Gewalt der Einbildungskraft. Ein sehr drastisches Exempel von der Gewalt der Einbildungskraft erzählte ein Arzt, Dr. Noble, in seiner Vorlesung „über den dramatischen Einfluß von Ideen und Vorstellungen.“ Monsieur Boutibouse, ein französischer Soldat in Napoleon’s[WS 2] I. Armee, war in der Schlacht bei Wagram (1809) mit stark beschäftigt. Die Reihen neben ihm hatten sich gegen Abend fürchterlich gelichtet und lagen um ihn herum, todt, sterbend, zerschossen, armlos, ohne Beine, ohne Kopf, ohne Kinnladen, einäugig oder mit gar keinen Augen mehr, kurz in allen möglichen Verzerrungen und Verstümmelungen. Als er, schon nach Sonnenuntergang, eben seine Muskete wieder lud, sauste eine furchtbare Kanonenkugel gerade unter ihm hin. und nahm seine beiden Beine mit, so daß er einen Fuß tief einsank und rücklings hinstürzte. Beide Beine waren jedes um einen Fuß verkürzt. So lag er mit seinen Stummeln mäuschenstill, ohne es zu wagen, sich zu rühren, damit er den Blutverlust nicht befördere. Er fühlte keinen Schmerz, da die plötzlich zerrissenen Nerven und Muskeln, wie er sich es dachte, abgestumpft worden waren, und der Schmerz sich erst später einstellen werde. So lag er die halbe Nacht, ängstlich auf den Wundarzt wartend, der sich dann auch endlich einfand.
„Und was ist’s mit Ihnen, mein braver Kerl?“ frägt der Wundarzt.
„O, fassen Sie mich sacht an!
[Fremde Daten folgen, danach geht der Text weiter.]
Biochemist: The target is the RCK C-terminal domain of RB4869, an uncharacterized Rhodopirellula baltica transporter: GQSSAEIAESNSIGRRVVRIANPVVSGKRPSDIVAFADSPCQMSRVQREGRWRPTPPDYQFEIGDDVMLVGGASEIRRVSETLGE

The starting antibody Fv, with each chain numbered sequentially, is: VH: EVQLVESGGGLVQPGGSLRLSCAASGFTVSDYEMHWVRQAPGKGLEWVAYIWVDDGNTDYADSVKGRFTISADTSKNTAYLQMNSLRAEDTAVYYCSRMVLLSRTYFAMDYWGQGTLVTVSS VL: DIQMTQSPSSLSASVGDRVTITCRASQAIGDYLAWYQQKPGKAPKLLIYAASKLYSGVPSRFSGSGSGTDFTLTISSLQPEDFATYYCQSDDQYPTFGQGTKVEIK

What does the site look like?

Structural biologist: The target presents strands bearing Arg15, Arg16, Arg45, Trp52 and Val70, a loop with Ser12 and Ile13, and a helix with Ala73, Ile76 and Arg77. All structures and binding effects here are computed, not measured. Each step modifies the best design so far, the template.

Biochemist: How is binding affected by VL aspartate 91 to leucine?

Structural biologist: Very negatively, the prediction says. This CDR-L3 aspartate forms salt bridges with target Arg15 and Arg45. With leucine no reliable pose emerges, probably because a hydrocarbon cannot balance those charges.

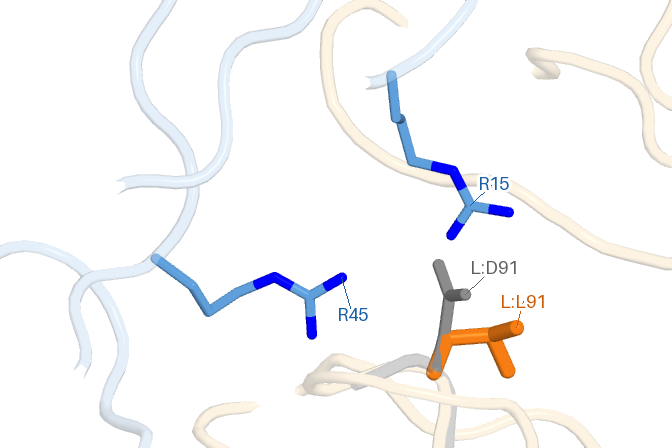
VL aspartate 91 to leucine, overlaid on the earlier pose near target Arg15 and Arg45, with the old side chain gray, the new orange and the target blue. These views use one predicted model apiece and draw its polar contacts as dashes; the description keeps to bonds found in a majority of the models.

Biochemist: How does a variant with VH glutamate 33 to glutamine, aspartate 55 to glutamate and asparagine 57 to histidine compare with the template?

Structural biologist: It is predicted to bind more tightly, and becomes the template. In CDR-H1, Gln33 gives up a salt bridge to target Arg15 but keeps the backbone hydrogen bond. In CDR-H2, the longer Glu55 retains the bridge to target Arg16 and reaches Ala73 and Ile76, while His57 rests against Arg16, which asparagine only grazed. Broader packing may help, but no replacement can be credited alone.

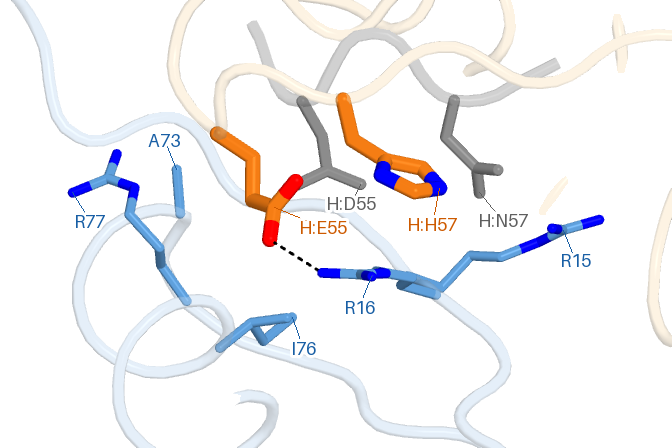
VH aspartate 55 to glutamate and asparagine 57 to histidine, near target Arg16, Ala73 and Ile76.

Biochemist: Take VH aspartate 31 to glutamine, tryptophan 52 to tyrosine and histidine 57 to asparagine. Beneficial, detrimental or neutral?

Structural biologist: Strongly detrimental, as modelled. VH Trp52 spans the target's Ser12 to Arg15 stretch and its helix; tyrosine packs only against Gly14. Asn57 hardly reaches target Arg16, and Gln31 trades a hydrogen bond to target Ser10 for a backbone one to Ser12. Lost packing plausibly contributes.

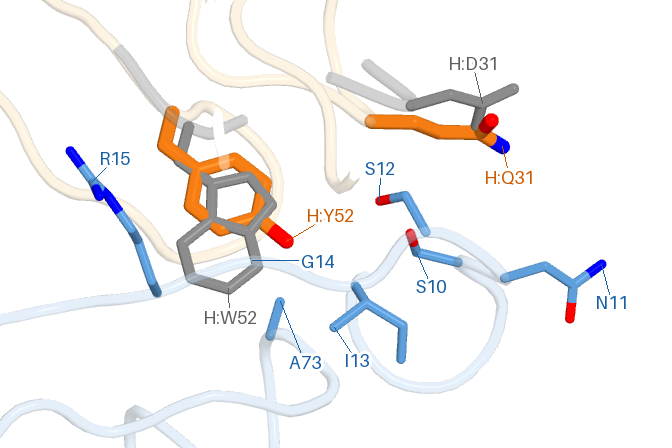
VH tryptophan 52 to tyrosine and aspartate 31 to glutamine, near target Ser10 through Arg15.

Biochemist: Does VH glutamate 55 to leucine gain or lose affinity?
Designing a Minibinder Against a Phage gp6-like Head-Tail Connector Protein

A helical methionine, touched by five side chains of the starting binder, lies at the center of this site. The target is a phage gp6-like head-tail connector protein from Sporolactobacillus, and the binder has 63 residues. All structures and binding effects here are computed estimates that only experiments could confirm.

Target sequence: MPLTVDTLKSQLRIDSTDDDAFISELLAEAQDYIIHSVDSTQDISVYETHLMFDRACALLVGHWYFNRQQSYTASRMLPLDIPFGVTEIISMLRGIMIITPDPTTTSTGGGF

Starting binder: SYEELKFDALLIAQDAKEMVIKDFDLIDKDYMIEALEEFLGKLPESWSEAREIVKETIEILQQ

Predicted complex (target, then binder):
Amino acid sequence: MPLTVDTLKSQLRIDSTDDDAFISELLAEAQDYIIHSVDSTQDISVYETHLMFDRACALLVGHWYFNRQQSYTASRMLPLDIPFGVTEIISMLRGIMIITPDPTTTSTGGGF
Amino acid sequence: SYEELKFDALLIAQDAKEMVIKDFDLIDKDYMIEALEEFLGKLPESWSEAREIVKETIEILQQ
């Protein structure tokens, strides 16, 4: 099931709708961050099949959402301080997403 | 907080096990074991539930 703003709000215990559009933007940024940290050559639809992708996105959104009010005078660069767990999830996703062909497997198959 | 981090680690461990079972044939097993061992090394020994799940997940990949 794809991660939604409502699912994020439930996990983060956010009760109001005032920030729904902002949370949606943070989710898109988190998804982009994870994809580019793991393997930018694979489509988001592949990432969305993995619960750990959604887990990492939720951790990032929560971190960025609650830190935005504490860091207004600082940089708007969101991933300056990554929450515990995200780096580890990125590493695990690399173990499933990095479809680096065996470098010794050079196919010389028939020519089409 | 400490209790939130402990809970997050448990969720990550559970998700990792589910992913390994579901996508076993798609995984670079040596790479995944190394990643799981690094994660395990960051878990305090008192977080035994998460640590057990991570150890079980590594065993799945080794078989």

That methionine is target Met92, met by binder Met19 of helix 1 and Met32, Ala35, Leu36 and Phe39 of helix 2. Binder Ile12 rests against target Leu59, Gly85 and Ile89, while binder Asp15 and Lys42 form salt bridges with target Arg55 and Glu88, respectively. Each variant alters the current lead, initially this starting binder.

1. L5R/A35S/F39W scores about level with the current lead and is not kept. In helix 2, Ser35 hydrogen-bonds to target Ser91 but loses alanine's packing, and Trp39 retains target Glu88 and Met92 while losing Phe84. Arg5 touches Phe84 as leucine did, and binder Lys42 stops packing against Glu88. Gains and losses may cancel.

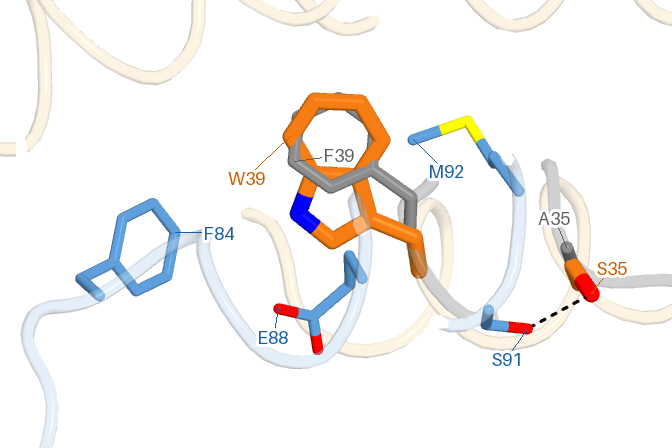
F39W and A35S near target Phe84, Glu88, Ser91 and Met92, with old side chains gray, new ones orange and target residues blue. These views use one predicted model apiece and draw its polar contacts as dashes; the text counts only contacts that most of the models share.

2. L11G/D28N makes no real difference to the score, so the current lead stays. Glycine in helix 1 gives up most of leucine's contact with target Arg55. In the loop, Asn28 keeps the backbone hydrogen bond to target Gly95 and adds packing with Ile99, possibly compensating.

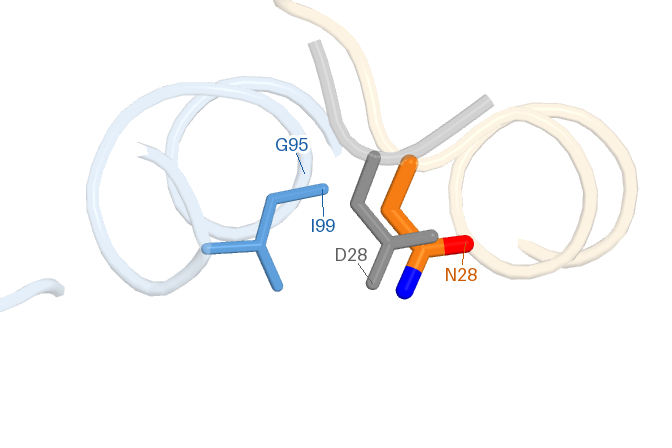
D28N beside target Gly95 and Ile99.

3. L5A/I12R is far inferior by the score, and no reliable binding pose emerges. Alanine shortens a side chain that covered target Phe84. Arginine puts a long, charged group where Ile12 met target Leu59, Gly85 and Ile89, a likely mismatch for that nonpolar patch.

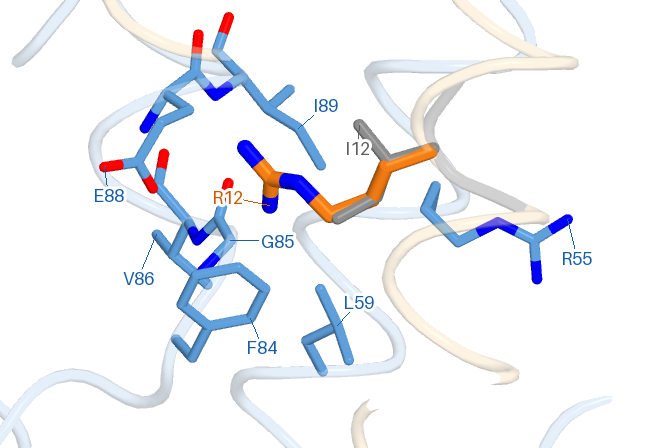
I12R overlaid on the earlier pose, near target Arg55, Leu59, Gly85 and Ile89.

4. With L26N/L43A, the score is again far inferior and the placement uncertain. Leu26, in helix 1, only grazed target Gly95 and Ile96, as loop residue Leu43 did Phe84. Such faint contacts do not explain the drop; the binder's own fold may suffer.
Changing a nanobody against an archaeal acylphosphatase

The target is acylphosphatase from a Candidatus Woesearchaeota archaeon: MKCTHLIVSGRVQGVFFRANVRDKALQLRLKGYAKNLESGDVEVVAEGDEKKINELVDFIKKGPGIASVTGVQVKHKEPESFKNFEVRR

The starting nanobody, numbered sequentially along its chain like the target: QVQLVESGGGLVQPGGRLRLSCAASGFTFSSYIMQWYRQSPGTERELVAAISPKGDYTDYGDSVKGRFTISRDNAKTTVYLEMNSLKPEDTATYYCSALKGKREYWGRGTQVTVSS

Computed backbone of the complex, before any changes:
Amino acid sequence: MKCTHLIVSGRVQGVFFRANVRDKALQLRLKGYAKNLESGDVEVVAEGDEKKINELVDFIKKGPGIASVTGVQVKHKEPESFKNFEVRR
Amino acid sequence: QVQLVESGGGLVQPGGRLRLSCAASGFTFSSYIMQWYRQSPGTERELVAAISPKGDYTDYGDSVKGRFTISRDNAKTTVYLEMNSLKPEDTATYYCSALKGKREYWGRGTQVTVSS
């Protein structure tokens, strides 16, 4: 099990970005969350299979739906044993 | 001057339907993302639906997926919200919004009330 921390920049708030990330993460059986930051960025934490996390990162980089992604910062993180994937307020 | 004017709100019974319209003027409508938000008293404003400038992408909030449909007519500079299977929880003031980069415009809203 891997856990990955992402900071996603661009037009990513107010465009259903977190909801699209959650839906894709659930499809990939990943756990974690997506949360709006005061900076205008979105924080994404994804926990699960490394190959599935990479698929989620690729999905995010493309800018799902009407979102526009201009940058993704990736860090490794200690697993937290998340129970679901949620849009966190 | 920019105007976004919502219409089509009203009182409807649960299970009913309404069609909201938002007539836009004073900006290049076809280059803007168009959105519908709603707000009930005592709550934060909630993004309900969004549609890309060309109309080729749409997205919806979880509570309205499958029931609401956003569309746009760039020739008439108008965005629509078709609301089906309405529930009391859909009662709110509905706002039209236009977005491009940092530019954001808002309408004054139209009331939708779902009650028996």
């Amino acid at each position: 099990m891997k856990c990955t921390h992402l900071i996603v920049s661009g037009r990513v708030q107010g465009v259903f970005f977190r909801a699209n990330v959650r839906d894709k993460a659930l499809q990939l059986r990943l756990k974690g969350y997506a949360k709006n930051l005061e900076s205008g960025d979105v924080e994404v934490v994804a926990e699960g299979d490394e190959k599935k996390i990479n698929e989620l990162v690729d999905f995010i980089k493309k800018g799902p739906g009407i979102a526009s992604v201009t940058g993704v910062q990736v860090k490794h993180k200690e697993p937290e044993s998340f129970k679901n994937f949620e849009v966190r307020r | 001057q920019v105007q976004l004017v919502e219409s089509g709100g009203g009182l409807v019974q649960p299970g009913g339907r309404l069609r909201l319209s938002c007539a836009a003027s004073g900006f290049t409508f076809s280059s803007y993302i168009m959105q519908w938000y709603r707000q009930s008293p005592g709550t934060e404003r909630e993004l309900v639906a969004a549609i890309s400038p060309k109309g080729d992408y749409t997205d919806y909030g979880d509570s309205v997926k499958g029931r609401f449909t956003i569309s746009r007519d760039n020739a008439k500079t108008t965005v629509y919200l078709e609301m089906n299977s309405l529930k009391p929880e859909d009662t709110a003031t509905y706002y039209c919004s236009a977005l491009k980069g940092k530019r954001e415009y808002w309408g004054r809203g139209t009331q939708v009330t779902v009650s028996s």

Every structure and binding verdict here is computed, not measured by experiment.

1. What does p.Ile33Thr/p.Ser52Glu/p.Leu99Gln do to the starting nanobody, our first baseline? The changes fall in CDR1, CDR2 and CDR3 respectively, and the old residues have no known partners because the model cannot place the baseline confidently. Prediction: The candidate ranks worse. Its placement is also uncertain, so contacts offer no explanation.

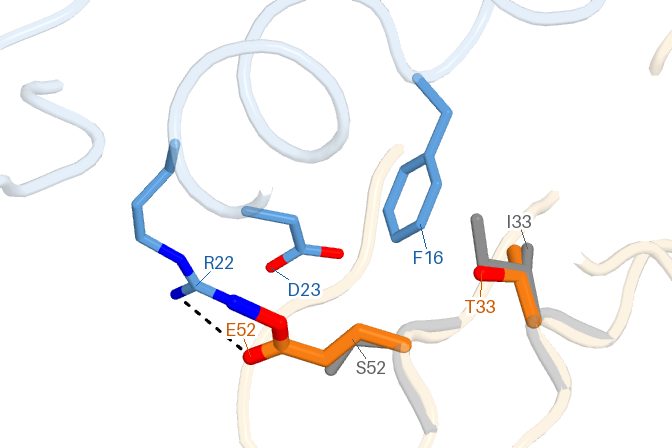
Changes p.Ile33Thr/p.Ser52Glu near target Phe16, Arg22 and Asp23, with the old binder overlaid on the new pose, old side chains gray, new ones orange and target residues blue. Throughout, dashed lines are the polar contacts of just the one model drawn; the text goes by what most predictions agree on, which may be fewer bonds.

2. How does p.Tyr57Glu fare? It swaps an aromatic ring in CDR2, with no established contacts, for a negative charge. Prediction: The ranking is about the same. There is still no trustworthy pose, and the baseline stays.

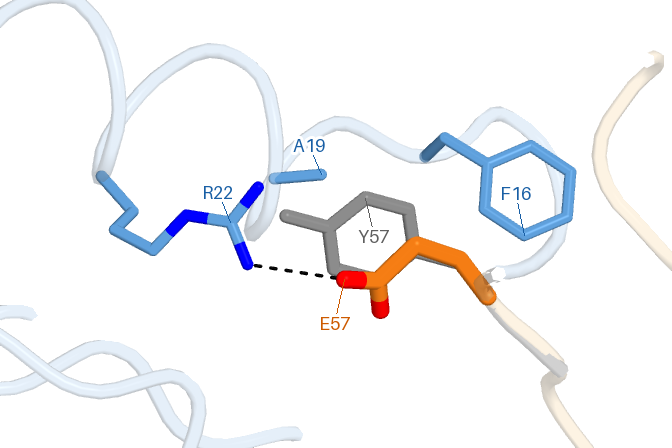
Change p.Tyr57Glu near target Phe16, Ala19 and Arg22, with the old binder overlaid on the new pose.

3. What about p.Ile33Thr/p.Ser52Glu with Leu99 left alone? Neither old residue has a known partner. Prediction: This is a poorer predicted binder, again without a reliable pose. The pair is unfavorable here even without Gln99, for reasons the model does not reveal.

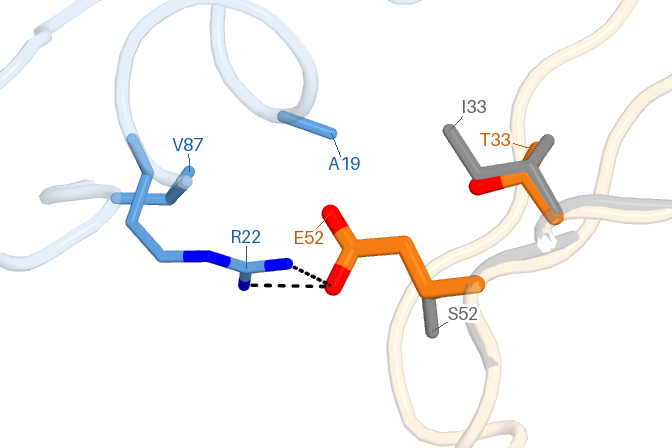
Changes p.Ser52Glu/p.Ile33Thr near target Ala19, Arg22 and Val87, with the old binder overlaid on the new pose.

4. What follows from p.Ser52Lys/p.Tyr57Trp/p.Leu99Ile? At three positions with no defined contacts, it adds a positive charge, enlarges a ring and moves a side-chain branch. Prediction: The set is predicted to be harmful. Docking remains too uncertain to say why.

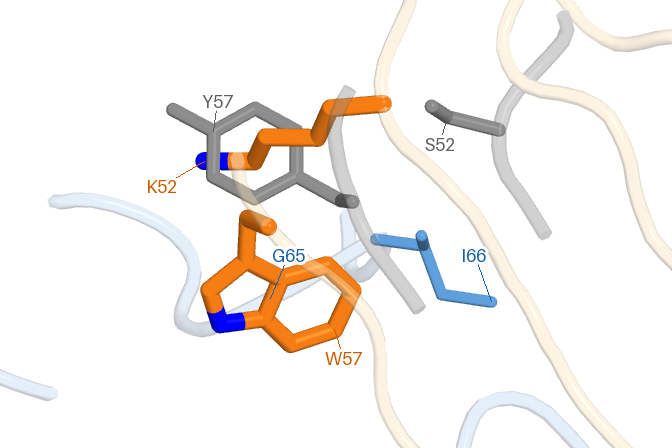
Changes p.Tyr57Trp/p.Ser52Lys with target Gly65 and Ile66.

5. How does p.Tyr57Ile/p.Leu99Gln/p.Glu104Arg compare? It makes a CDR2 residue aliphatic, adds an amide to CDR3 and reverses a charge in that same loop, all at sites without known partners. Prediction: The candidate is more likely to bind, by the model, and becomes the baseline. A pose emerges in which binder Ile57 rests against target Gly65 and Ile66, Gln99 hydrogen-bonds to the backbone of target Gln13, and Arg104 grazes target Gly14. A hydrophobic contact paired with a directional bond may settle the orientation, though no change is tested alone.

Mir sind unten beide Beine von einer Kanonenkugel weggerissen, lieber Doctor!“
Der Doctor untersucht alle Gliedmaßen und findet jedes vollständig. Er giebt dem Manne einige kräftige Püffe und ruft lachend aus: „Auf, auf, Bursche, es ist noch Alles da.“
Monsieur Boutibouse erhebt sich, besieht seine Beine und springt entzückt auf.
„Ich fühlte damals eine Freude, ein Entzücken, das ich nie vergessen werde,“ erzählte er später. „Ich hatte keine Spur von Wunde an mir. In der That war ich von einer großen Kanonenkugel niedergeschossen und um einen Fuß verkürzt worden, wie ich hernach sah. Sie hatte den Boden unter meinen Füßen weggerissen, so daß ich in die so entstandene Höhlung sank, indem zugleich der fürchterliche Luftzug, den die Kugel im Durchsausen erzeugt, das Gefühl eines Minus um meine Unterbeine hervorgerufen haben mochte.“
Dr. Noble verbürgte die Wahrheit dieses Vorfalls.
- ↑ Wir verweisen auch hier wieder Diejenigen unserer Leser, die genauere Aufschlüsse oder eine weitere Bestätigung des oben Angeführten wünschen, auf das Buch: „Deutschlands politische, materielle und sociale Zustände im 18. Jahrhundert,“ von Biedermann.
- ↑ Dieses Frühjahr kamen sogar fünf Familien in Hamburg an, denen man in ihrer Heimath (Böhmen) vorgelogen, von Hamburg aus brauchten sie keinen Pfennig Geld mehr und könnten sich hinüber nach Amerika betteln.